▶ Stored data entries
......
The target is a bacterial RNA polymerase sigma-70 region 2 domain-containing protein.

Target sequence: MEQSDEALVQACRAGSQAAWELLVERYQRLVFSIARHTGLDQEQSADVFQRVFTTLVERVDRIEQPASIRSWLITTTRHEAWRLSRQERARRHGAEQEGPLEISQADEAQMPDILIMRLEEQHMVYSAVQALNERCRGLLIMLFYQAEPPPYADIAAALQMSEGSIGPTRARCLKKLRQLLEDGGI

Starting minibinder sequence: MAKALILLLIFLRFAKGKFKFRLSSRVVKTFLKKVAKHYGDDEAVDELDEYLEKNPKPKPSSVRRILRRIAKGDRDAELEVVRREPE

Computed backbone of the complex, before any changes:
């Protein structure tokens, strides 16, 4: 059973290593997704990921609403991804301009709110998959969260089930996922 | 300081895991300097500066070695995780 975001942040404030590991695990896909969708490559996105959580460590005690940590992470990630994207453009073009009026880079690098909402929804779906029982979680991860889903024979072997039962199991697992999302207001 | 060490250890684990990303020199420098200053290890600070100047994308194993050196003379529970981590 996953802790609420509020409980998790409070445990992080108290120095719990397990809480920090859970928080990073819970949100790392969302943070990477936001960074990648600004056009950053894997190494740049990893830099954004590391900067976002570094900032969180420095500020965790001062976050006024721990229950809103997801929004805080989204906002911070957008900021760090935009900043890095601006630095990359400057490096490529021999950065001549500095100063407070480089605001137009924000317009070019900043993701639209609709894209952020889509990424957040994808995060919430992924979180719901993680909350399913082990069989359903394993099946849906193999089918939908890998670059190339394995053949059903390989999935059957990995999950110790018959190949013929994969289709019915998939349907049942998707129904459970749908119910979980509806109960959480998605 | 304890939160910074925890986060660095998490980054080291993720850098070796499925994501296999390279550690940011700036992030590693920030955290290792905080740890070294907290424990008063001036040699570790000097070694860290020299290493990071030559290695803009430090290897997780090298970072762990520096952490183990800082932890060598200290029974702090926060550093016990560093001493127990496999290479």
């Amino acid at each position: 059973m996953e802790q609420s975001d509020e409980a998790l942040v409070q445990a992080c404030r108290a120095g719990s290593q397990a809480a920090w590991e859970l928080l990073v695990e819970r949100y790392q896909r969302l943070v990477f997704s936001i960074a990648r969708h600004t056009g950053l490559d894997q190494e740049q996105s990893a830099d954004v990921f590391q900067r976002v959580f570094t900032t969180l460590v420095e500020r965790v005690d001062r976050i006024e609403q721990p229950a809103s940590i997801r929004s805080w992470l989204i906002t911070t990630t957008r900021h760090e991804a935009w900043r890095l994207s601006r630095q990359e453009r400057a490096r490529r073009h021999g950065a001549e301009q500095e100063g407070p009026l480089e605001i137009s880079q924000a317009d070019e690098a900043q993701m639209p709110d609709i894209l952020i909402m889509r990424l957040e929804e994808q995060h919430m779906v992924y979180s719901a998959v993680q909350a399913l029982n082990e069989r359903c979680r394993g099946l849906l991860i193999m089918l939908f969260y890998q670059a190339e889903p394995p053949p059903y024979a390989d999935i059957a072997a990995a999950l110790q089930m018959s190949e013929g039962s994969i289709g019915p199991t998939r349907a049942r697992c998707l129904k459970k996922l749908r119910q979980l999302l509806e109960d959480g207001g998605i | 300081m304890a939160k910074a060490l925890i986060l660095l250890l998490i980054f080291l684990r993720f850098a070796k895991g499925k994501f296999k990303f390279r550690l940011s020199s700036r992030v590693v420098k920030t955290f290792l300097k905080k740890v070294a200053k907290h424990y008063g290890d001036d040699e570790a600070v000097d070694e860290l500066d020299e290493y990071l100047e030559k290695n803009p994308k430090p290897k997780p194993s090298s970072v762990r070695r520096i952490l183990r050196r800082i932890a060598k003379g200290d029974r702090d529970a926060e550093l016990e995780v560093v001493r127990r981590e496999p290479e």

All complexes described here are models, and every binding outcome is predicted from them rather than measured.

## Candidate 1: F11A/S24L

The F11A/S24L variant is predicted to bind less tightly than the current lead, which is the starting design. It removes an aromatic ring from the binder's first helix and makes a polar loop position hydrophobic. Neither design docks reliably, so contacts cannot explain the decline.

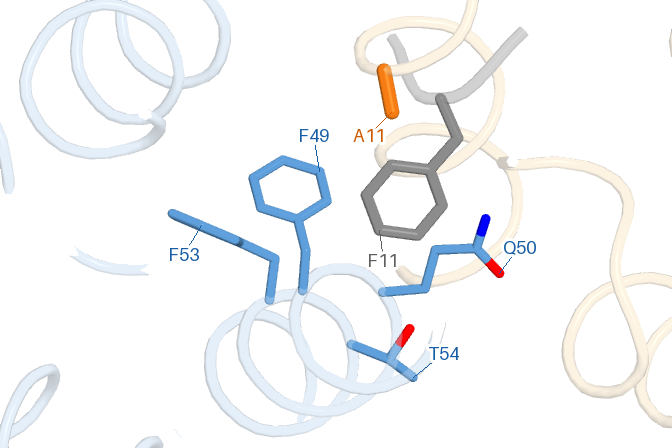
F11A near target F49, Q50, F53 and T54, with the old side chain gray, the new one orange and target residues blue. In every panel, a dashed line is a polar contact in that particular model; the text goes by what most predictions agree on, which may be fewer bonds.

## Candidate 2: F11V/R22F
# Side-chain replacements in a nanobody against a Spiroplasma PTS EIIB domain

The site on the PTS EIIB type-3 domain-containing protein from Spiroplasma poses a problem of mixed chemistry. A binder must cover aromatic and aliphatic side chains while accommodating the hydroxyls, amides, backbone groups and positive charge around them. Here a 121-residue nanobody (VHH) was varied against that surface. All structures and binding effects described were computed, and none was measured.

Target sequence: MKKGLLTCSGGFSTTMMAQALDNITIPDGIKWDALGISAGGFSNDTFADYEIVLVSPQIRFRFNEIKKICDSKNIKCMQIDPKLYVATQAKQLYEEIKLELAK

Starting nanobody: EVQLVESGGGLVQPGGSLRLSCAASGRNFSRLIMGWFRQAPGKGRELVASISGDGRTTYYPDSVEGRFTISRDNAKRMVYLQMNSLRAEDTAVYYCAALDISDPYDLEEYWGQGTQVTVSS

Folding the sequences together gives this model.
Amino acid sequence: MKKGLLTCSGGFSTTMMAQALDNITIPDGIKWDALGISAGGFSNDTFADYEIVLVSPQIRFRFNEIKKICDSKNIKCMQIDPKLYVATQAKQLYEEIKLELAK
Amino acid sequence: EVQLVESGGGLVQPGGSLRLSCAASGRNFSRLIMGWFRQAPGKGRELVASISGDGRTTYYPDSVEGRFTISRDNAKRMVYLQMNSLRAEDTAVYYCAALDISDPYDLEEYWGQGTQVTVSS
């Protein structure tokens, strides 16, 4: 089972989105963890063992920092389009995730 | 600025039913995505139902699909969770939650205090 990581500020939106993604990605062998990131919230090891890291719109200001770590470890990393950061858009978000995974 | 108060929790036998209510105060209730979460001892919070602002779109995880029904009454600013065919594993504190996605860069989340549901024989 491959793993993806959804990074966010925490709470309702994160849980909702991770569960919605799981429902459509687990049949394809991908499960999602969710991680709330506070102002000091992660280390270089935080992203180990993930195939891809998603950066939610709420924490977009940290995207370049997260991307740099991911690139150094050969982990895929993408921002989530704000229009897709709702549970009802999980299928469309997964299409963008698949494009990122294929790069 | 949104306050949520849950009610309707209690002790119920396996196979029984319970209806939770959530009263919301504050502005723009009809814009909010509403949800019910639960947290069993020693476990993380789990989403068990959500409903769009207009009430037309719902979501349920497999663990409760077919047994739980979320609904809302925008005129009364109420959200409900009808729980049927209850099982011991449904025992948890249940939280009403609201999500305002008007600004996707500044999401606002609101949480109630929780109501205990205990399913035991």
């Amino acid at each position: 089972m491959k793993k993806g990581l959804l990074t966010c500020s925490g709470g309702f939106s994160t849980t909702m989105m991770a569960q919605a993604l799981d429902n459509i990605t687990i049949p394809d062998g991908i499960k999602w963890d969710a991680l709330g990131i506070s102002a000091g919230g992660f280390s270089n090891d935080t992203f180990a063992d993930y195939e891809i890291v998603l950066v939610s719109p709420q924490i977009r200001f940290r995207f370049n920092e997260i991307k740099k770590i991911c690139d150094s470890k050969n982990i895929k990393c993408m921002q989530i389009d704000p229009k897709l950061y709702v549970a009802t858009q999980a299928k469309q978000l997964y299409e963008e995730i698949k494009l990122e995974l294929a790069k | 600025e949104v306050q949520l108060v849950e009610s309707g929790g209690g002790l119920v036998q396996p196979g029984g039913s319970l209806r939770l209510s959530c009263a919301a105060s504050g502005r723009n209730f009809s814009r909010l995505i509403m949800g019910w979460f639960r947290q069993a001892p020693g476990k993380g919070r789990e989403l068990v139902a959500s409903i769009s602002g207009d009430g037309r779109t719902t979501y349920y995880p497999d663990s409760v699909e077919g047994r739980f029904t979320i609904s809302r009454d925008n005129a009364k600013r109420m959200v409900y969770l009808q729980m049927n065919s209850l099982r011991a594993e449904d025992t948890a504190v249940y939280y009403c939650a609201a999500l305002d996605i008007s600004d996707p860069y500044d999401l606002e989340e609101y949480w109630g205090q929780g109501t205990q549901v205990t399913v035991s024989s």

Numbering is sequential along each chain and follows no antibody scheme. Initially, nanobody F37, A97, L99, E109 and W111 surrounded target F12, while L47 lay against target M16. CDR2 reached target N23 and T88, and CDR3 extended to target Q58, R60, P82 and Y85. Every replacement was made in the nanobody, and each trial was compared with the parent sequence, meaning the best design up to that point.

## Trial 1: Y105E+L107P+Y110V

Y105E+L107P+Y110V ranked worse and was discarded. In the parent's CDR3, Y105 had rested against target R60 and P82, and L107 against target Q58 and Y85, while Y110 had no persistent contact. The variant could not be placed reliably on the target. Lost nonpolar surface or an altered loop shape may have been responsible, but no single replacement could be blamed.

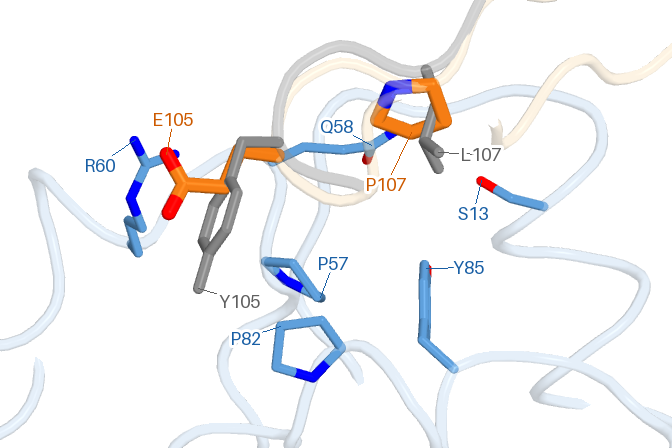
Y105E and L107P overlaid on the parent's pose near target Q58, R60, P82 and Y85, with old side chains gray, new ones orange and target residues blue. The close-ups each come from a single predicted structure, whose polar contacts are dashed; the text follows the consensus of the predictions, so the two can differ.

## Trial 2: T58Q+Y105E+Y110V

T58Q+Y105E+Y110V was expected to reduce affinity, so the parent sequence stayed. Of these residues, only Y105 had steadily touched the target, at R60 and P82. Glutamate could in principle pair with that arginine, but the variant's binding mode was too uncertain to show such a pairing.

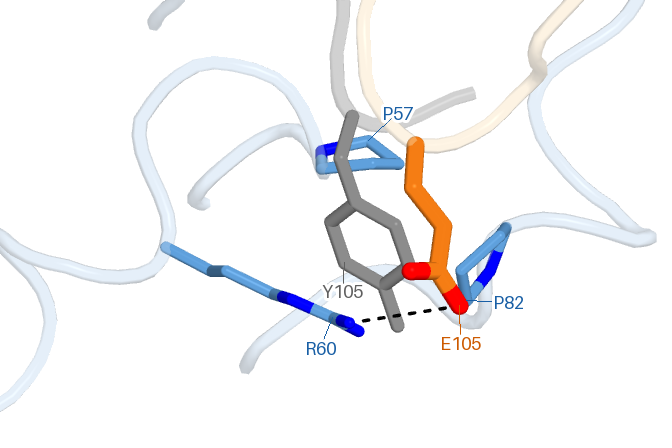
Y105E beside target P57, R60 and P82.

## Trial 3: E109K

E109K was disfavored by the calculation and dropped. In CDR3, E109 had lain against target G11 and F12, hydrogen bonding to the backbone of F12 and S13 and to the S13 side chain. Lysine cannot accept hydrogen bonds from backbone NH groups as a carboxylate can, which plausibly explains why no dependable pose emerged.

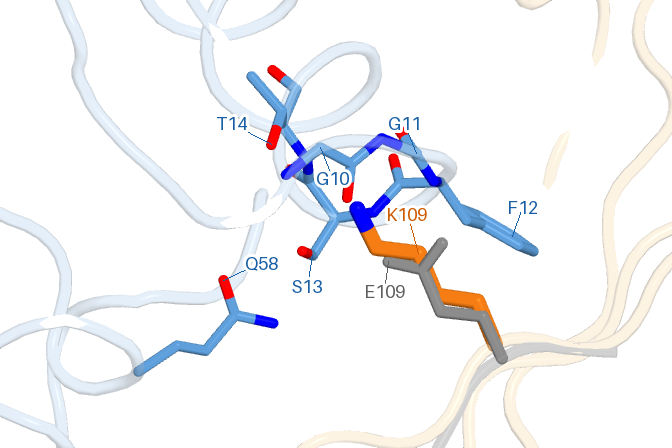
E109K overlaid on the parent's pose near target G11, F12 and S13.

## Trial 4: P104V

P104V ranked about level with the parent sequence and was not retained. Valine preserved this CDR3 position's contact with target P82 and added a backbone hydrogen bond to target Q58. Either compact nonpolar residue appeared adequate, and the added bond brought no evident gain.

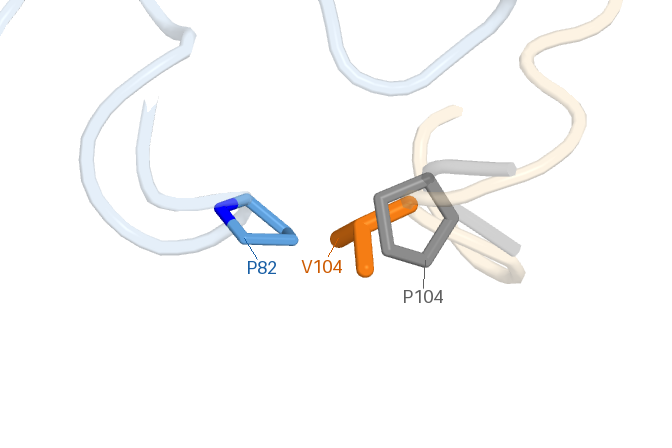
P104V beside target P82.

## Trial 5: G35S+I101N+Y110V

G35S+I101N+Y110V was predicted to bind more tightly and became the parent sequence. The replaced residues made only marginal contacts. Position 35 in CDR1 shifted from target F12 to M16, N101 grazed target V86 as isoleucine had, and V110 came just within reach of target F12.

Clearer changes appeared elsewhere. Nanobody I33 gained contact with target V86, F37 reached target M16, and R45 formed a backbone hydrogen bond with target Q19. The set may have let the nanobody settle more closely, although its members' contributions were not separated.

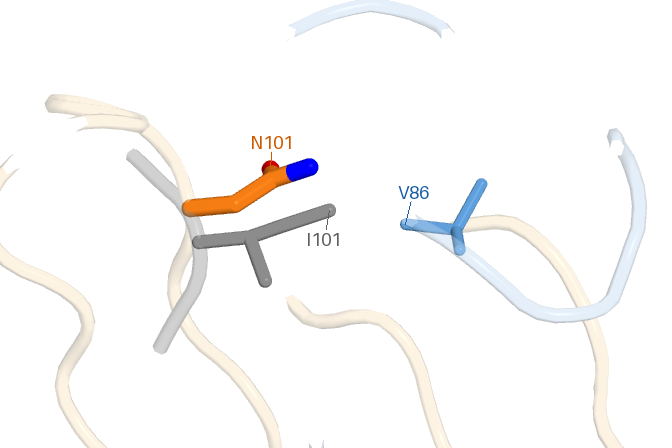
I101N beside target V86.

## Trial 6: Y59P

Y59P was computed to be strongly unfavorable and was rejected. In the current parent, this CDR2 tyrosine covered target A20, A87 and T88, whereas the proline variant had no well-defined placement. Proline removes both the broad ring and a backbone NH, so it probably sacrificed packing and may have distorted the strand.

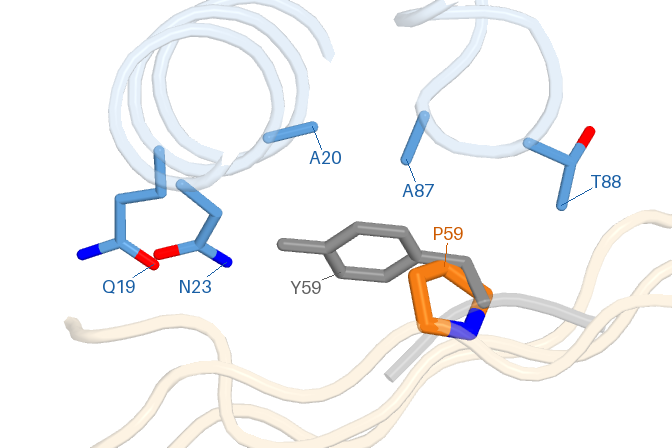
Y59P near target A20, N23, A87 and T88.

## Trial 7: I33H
......
▶ Task instructions
Leave out the images and write out the lines above exactly, from the one with "All complexes described" up to and including the one with "The site on".

▶ Completed exercise
All complexes described here are models, and every binding outcome is predicted from them rather than measured.

## Candidate 1: F11A/S24L

The F11A/S24L variant is predicted to bind less tightly than the current lead, which is the starting design. It removes an aromatic ring from the binder's first helix and makes a polar loop position hydrophobic. Neither design docks reliably, so contacts cannot explain the decline.

F11A near target F49, Q50, F53 and T54, with the old side chain gray, the new one orange and target residues blue. In every panel, a dashed line is a polar contact in that particular model; the text goes by what most predictions agree on, which may be fewer bonds.

## Candidate 2: F11V/R22F
# Side-chain replacements in a nanobody against a Spiroplasma PTS EIIB domain

The site on the PTS EIIB type-3 domain-containing protein from Spiroplasma poses a problem of mixed chemistry. A binder must cover aromatic and aliphatic side chains while accommodating the hydroxyls, amides, backbone groups and positive charge around them. Here a 121-residue nanobody (VHH) was varied against that surface. All structures and binding effects described were computed, and none was measured.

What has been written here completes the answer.